Online retailer Snapdeal has given stock options to 1,200 employees to recognize their contribution to its success and retain them, as talent becomes increasingly crucial to the success of companies in the e-commerce sector, which is growing at a fast pace in India. 

Further, the company has amended the vesting period for stock options from annual to quarterly basis in order to motivate employees.

The e-tailer has raised the share of equity allocated for distribution of options to 10 percent from 6 percent to enable the recent round of employee stock options (ESOPs).

"Only the top performers at Snapdeal have got stock options over and above the salary increments," Saurabh Nigam, vice-president (HR), Snapdeal, told The Economic Times.

The 1,200 employees constitute about a third of its total headcount of of 4,000. In the previous year, the company awarded stock options to 300 out of a total 1,200 employees.

"We clearly want to share our success and recognise their role in the company's journey," he said.

Other Internet startups such as Flipkart, Pepperfry and UrbanLadder are also giving out stock options to employees as part of their talent retention strategy. 

The startups are also rewarding their employees with cash prizes and gifts. Companies such as Ibibo , Pepperfry, HolidayIQ and FabFurnish have even reduced the performance appraisal cycle to quarterly or half yearly basis, instead of annual.

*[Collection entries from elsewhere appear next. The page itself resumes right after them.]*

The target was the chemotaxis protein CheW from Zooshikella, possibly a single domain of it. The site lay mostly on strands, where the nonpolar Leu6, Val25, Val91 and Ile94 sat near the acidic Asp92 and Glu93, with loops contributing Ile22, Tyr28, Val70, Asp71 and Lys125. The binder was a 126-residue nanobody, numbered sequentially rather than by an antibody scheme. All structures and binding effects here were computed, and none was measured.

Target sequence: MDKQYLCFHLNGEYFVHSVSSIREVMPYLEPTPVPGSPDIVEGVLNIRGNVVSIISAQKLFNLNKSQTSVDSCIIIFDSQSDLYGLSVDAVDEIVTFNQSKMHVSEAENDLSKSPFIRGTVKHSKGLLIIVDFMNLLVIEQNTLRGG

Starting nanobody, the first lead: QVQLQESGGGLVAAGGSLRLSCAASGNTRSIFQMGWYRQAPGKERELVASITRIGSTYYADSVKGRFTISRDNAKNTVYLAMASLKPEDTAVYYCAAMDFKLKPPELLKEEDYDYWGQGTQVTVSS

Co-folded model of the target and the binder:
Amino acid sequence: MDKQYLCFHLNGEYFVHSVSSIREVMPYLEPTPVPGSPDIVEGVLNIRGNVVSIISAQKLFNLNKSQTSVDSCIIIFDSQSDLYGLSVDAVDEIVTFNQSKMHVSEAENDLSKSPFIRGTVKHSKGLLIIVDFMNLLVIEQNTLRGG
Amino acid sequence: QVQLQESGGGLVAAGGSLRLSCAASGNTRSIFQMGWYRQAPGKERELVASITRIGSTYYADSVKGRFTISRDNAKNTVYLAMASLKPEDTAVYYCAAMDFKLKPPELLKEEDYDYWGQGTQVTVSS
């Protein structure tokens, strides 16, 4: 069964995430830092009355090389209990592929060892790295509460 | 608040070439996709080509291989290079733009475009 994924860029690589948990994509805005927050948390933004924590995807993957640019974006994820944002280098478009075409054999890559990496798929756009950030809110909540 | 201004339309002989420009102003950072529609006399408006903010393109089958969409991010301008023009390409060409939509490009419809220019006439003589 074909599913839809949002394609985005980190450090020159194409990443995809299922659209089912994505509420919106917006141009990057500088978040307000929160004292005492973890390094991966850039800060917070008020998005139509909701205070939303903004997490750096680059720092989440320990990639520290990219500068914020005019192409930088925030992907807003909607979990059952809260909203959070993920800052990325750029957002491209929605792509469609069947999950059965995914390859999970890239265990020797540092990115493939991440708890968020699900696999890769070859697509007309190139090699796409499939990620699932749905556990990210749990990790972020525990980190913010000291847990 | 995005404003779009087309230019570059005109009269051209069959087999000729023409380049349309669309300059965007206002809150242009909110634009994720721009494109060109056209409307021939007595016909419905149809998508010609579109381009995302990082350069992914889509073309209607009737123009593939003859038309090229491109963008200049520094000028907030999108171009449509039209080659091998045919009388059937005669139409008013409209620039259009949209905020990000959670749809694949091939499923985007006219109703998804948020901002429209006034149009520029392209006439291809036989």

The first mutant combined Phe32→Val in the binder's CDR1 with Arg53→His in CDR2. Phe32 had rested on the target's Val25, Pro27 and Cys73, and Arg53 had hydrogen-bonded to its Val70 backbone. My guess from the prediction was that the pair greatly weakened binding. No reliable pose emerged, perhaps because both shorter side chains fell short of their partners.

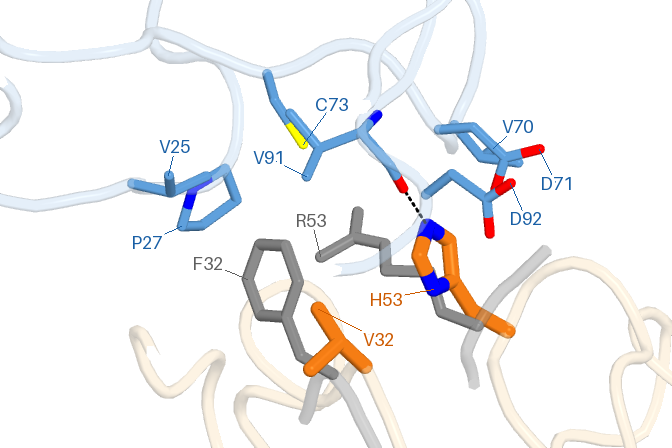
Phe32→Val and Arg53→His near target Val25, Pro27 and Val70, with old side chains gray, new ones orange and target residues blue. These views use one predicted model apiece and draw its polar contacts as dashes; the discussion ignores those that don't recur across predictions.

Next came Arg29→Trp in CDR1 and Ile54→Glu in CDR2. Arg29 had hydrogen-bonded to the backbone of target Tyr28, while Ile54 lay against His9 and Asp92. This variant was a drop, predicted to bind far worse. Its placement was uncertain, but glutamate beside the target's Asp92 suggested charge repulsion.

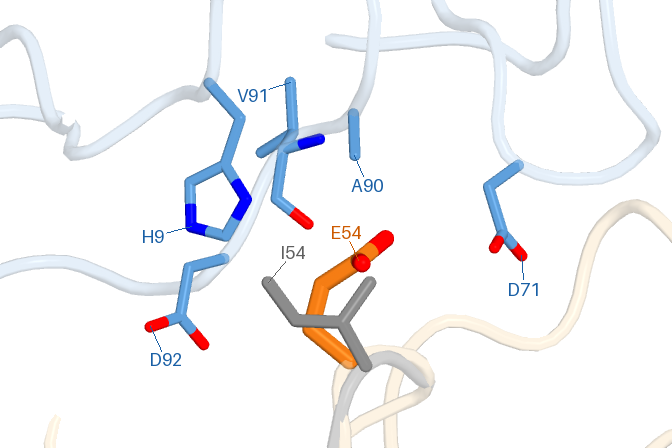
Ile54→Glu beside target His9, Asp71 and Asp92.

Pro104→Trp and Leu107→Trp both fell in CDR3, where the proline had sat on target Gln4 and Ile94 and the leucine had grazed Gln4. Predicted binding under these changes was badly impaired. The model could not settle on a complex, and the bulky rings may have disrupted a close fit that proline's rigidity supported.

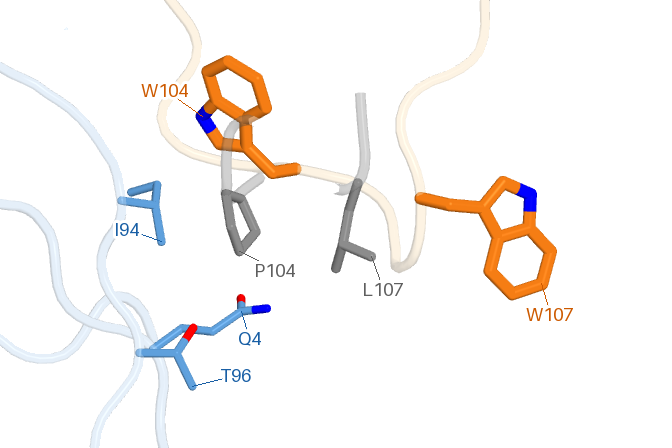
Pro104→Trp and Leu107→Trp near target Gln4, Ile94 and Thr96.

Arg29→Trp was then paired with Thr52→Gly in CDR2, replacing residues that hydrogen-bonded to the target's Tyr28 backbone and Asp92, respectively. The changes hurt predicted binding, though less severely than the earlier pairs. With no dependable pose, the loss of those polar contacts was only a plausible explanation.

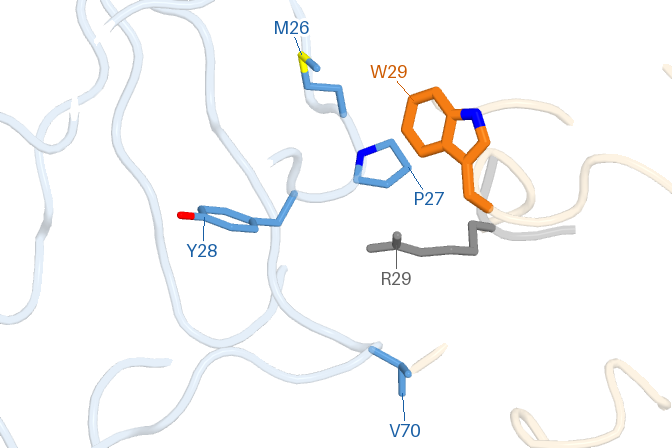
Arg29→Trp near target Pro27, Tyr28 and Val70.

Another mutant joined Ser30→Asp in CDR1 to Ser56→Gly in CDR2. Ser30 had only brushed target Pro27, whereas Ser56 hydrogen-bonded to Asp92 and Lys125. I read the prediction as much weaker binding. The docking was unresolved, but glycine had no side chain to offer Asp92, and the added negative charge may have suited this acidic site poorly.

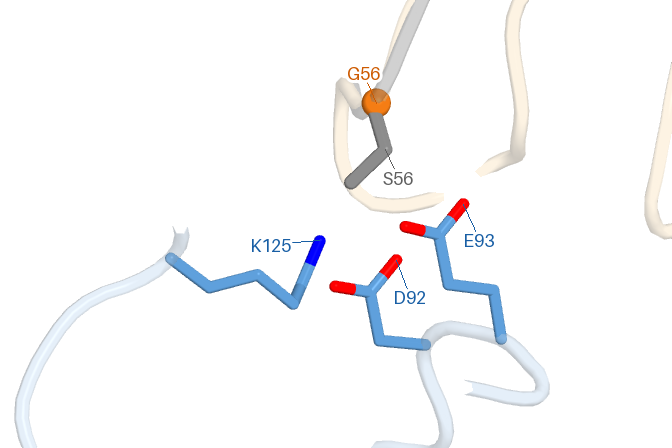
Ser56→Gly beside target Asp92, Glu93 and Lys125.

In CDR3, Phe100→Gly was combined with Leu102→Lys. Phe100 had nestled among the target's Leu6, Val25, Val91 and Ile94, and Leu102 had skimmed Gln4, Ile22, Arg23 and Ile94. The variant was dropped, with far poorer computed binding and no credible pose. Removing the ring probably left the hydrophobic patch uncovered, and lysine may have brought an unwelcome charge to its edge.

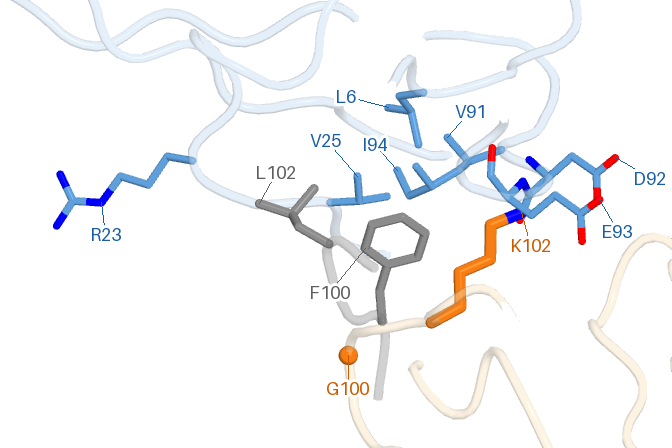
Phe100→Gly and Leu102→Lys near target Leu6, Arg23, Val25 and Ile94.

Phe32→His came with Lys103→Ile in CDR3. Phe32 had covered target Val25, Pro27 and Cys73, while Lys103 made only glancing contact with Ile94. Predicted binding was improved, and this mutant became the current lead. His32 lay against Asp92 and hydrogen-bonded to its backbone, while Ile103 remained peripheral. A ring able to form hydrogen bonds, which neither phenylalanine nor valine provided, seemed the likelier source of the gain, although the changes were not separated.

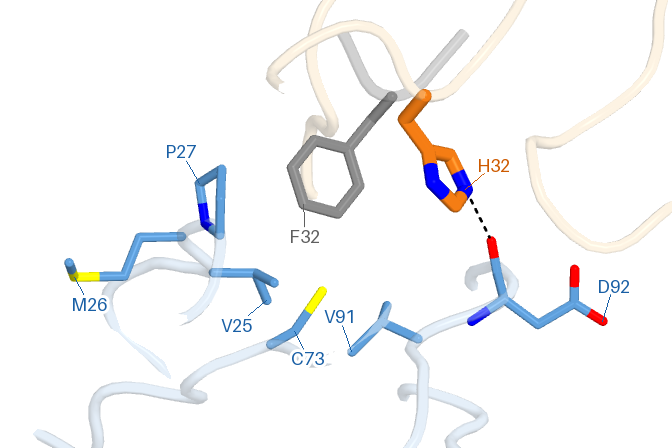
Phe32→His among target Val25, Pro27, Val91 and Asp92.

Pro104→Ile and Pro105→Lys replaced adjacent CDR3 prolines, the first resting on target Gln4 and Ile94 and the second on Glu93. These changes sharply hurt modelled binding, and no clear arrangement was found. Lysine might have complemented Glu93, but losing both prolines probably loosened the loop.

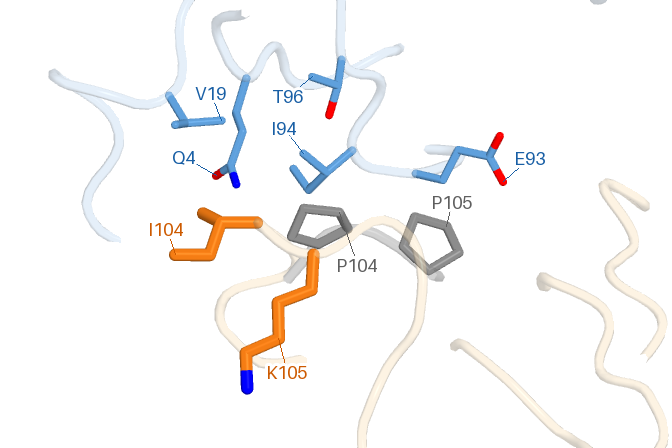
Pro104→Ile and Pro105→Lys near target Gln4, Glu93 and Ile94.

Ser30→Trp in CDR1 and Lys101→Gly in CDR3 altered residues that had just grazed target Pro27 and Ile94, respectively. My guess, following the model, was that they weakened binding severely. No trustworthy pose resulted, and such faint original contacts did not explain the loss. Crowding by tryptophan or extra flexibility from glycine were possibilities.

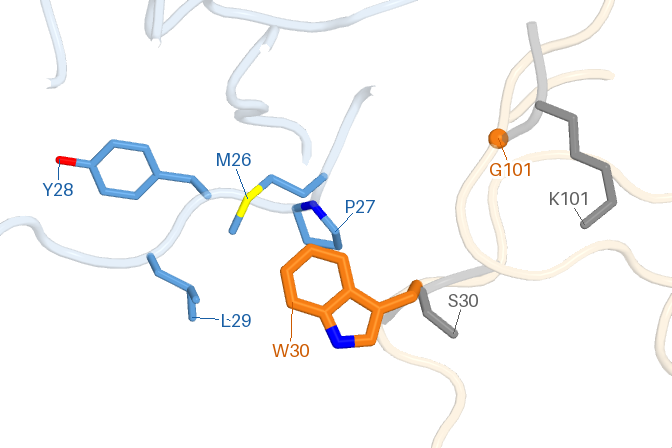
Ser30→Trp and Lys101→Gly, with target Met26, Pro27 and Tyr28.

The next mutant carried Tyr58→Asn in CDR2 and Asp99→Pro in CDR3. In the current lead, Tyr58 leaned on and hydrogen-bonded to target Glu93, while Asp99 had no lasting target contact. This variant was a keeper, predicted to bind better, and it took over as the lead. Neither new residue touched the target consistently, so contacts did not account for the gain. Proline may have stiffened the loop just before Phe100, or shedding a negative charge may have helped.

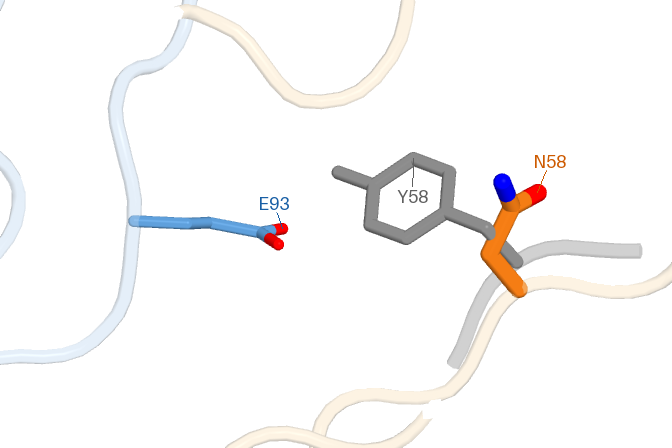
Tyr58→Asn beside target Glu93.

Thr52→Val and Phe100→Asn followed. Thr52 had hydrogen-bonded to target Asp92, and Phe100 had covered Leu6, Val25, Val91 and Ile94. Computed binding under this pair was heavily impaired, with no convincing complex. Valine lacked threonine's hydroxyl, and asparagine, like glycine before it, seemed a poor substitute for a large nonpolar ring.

According to a report by Morgan Stanley, Flipkart accounted for 44% share of India's e-commerce market, followed by Delhi-based rival Snapdeal at 32%. Amazon, launched in India in 2013, ranked third with just 15%, Business Standard reported.

Snapdeal, which received $627 million in funding from Japan's SoftBank Group in November last year, is expected to make acquisitions worth $1 billion this year.